PHOTO CAPTION: Assistant Minister for Health Jai Rowell with representatives from each of the communities competing in the NSW Healthy Town Challenge (L-R) Susan Hill from Wellington, Cr Barbara Newton from Tottenham/Tullamore, Kim Thompson from Bomaderry, Natania Copp from Cooma and Kate Collins from Yamba.Photo: contributed
PHOTO CAPTION: Assistant Minister for Health Jai Rowell with representatives from each of the communities competing in the NSW Healthy Town Challenge (L-R) Susan Hill from Wellington, Cr Barbara Newton from Tottenham/Tullamore, Kim Thompson from Bomaderry, Natania Copp from Cooma and Kate Collins from Yamba.Photo: contributed

Yamba vies for “fittest in NSW” title

YAMBA'S Kate Collins was among the five country community representatives who gathered in Sydney, vying to be named fittest in the state.

As part of the annual FitNSW forum, held in Parliament House, representatives of from each of the communities selected to take part in the inaugural 'NSW Healthy Town Challenge' met to discuss how they were tackling the community weight loss challenge.

Assistant Minister for Health Jai Rowell welcomed those representing Bomaderry, Cooma, Tottenham/Tullamore, Wellington and Yamba to the forum, saying he was pleased to see how each community had progressed in the competition so far.

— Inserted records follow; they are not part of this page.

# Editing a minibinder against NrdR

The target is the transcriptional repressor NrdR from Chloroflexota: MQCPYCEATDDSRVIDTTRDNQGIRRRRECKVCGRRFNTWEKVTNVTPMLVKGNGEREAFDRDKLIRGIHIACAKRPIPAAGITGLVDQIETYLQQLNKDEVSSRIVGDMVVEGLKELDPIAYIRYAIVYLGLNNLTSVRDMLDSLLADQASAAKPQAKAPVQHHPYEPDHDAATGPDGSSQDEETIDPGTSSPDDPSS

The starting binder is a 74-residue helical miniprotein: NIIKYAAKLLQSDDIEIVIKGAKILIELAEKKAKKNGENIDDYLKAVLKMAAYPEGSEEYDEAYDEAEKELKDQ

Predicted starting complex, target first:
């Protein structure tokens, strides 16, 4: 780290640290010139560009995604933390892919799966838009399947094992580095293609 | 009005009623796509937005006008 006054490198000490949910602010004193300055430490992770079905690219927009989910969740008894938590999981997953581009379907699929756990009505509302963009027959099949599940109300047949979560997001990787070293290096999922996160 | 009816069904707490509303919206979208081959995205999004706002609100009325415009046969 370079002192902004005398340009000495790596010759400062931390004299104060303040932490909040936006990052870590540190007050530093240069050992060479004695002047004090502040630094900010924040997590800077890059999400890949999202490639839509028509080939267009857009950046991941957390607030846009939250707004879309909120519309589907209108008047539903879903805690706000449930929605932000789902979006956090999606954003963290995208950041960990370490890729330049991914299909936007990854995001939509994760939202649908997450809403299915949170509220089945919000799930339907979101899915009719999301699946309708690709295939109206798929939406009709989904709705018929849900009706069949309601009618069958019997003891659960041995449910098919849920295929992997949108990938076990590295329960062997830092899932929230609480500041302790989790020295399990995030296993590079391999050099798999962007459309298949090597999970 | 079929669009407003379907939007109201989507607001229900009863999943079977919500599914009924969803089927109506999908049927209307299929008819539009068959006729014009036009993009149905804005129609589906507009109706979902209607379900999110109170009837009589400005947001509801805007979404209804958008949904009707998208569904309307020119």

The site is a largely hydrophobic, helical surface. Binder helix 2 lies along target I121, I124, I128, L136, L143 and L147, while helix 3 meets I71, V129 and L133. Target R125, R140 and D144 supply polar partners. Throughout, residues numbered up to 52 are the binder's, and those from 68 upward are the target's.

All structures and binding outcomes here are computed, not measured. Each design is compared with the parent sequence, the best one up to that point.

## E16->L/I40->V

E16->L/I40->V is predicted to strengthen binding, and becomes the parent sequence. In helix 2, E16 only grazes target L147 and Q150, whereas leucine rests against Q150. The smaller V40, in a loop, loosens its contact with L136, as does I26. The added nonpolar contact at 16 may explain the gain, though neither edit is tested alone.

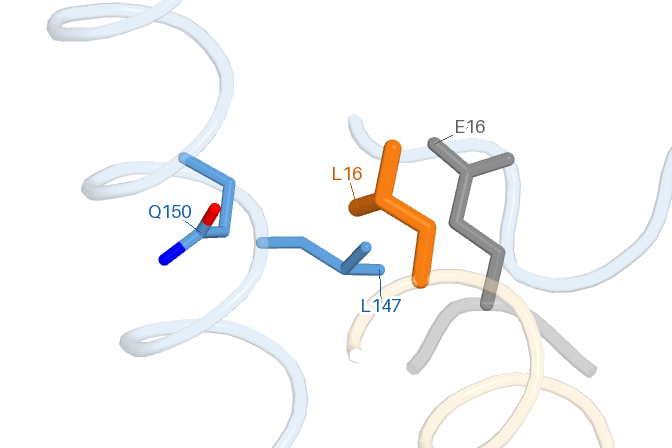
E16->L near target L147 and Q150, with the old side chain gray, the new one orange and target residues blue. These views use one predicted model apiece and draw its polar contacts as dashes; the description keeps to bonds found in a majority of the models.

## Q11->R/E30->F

"Representatives of each community discussed how they were tackling the weight loss challenge and what their plans were for sustaining their town's new healthy, active lifestyle after the challenge finishes in June this year," Mr Rowell said.

"The competition between these towns is fierce, with each community facing off to win a first prize of $5000 to be put towards further community health initiatives.

"Of course the biggest prize for each of the five towns selected to compete is a healthier, more active population, and I congratulate each community on the commitment they have shown to this goal so far."

Mr Rowell said healthy community initiatives were becoming increasingly important given over half the adult population and more than one in five school age children are overweight or obese in NSW.

"The NSW Government, through the NSW Office of Preventive Health together with Heart Foundation (NSW), is committed to working across communities to help them become healthier," Mr Rowell said.

Each town's collective progress towards healthy weight will be calculated based on the number of people registering for NSW Health's Get Healthy Service - a free six month telephone-based coaching service where healthy lifestyle information and ongoing, personalised support are delivered to help people make lasting lifestyle changes.

"I'm delighted to note the progress each town has made so far in this challenge, and I'm looking forward to seeing which of the five NSW towns will be named the most healthy town in NSW," Mr Rowell said.